═══ Records
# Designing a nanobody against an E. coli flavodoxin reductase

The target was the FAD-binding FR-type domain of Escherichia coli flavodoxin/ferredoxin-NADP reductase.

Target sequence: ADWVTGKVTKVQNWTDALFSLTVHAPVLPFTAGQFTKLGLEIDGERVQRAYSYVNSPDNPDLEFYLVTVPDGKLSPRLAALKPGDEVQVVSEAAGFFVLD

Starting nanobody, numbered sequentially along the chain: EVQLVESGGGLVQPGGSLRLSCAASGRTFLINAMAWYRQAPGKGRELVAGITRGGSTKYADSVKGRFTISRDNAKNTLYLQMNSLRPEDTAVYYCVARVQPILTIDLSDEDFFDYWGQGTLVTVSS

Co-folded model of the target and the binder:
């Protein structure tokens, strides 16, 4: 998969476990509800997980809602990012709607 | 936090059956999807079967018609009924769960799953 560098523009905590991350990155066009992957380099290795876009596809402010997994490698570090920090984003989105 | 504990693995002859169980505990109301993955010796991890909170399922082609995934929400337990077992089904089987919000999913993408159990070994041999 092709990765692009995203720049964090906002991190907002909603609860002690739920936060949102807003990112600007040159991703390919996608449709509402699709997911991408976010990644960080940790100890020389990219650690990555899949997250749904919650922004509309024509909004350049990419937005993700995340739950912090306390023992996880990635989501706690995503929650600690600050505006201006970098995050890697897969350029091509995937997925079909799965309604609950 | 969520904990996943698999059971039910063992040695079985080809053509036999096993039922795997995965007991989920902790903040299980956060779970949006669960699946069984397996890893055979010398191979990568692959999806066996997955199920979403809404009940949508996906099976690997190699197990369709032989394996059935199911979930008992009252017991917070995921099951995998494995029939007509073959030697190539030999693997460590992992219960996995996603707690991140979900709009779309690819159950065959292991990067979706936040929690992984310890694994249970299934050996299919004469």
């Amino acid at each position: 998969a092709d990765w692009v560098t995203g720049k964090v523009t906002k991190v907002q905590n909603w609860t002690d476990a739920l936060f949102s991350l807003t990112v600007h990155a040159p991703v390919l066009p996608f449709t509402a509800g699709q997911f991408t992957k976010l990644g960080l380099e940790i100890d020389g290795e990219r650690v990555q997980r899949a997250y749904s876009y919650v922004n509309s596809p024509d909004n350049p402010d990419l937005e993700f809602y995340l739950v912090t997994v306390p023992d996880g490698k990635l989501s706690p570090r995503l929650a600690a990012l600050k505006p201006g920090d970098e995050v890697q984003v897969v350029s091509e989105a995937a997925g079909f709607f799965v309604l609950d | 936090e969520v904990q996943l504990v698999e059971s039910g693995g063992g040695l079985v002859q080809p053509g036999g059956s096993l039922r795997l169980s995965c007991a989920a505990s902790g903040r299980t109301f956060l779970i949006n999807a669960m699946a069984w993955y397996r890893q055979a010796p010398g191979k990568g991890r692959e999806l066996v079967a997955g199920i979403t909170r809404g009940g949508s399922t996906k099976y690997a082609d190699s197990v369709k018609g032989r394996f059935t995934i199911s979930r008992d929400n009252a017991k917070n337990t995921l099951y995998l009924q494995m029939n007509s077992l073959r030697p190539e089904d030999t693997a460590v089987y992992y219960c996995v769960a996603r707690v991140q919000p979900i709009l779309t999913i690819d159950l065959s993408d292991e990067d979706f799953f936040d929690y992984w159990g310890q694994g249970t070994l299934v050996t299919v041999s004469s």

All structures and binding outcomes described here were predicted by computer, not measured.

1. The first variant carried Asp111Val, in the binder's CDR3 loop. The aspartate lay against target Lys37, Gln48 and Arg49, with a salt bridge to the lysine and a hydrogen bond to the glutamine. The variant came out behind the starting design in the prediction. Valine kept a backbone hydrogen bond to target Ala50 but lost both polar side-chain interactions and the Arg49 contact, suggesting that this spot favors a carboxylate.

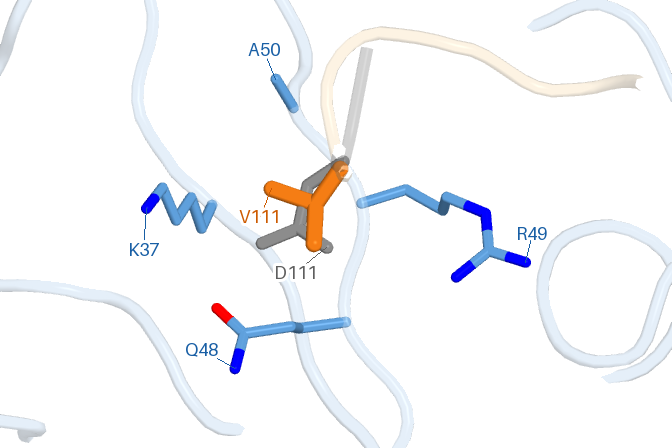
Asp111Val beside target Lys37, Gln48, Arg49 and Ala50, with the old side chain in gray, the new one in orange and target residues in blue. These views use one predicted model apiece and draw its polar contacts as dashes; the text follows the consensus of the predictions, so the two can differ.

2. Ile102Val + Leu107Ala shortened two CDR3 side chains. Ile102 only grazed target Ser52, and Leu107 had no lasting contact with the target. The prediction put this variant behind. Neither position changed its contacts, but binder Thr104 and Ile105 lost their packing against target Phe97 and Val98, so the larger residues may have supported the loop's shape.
══════
**What you need to do**
Skip the pictures. Restate everything else in the records word for word.

**Output below**
# Designing a nanobody against an E. coli flavodoxin reductase

The target was the FAD-binding FR-type domain of Escherichia coli flavodoxin/ferredoxin-NADP reductase.

Target sequence: ADWVTGKVTKVQNWTDALFSLTVHAPVLPFTAGQFTKLGLEIDGERVQRAYSYVNSPDNPDLEFYLVTVPDGKLSPRLAALKPGDEVQVVSEAAGFFVLD

Starting nanobody, numbered sequentially along the chain: EVQLVESGGGLVQPGGSLRLSCAASGRTFLINAMAWYRQAPGKGRELVAGITRGGSTKYADSVKGRFTISRDNAKNTLYLQMNSLRPEDTAVYYCVARVQPILTIDLSDEDFFDYWGQGTLVTVSS

Co-folded model of the target and the binder:
């Protein structure tokens, strides 16, 4: 998969476990509800997980809602990012709607 | 936090059956999807079967018609009924769960799953 560098523009905590991350990155066009992957380099290795876009596809402010997994490698570090920090984003989105 | 504990693995002859169980505990109301993955010796991890909170399922082609995934929400337990077992089904089987919000999913993408159990070994041999 092709990765692009995203720049964090906002991190907002909603609860002690739920936060949102807003990112600007040159991703390919996608449709509402699709997911991408976010990644960080940790100890020389990219650690990555899949997250749904919650922004509309024509909004350049990419937005993700995340739950912090306390023992996880990635989501706690995503929650600690600050505006201006970098995050890697897969350029091509995937997925079909799965309604609950 | 969520904990996943698999059971039910063992040695079985080809053509036999096993039922795997995965007991989920902790903040299980956060779970949006669960699946069984397996890893055979010398191979990568692959999806066996997955199920979403809404009940949508996906099976690997190699197990369709032989394996059935199911979930008992009252017991917070995921099951995998494995029939007509073959030697190539030999693997460590992992219960996995996603707690991140979900709009779309690819159950065959292991990067979706936040929690992984310890694994249970299934050996299919004469």
């Amino acid at each position: 998969a092709d990765w692009v560098t995203g720049k964090v523009t906002k991190v907002q905590n909603w609860t002690d476990a739920l936060f949102s991350l807003t990112v600007h990155a040159p991703v390919l066009p996608f449709t509402a509800g699709q997911f991408t992957k976010l990644g960080l380099e940790i100890d020389g290795e990219r650690v990555q997980r899949a997250y749904s876009y919650v922004n509309s596809p024509d909004n350049p402010d990419l937005e993700f809602y995340l739950v912090t997994v306390p023992d996880g490698k990635l989501s706690p570090r995503l929650a600690a990012l600050k505006p201006g920090d970098e995050v890697q984003v897969v350029s091509e989105a995937a997925g079909f709607f799965v309604l609950d | 936090e969520v904990q996943l504990v698999e059971s039910g693995g063992g040695l079985v002859q080809p053509g036999g059956s096993l039922r795997l169980s995965c007991a989920a505990s902790g903040r299980t109301f956060l779970i949006n999807a669960m699946a069984w993955y397996r890893q055979a010796p010398g191979k990568g991890r692959e999806l066996v079967a997955g199920i979403t909170r809404g009940g949508s399922t996906k099976y690997a082609d190699s197990v369709k018609g032989r394996f059935t995934i199911s979930r008992d929400n009252a017991k917070n337990t995921l099951y995998l009924q494995m029939n007509s077992l073959r030697p190539e089904d030999t693997a460590v089987y992992y219960c996995v769960a996603r707690v991140q919000p979900i709009l779309t999913i690819d159950l065959s993408d292991e990067d979706f799953f936040d929690y992984w159990g310890q694994g249970t070994l299934v050996t299919v041999s004469s």

All structures and binding outcomes described here were predicted by computer, not measured.

1. The first variant carried Asp111Val, in the binder's CDR3 loop. The aspartate lay against target Lys37, Gln48 and Arg49, with a salt bridge to the lysine and a hydrogen bond to the glutamine. The variant came out behind the starting design in the prediction. Valine kept a backbone hydrogen bond to target Ala50 but lost both polar side-chain interactions and the Arg49 contact, suggesting that this spot favors a carboxylate.

Asp111Val beside target Lys37, Gln48, Arg49 and Ala50, with the old side chain in gray, the new one in orange and target residues in blue. These views use one predicted model apiece and draw its polar contacts as dashes; the text follows the consensus of the predictions, so the two can differ.

2. Ile102Val + Leu107Ala shortened two CDR3 side chains. Ile102 only grazed target Ser52, and Leu107 had no lasting contact with the target. The prediction put this variant behind. Neither position changed its contacts, but binder Thr104 and Ile105 lost their packing against target Phe97 and Val98, so the larger residues may have supported the loop's shape.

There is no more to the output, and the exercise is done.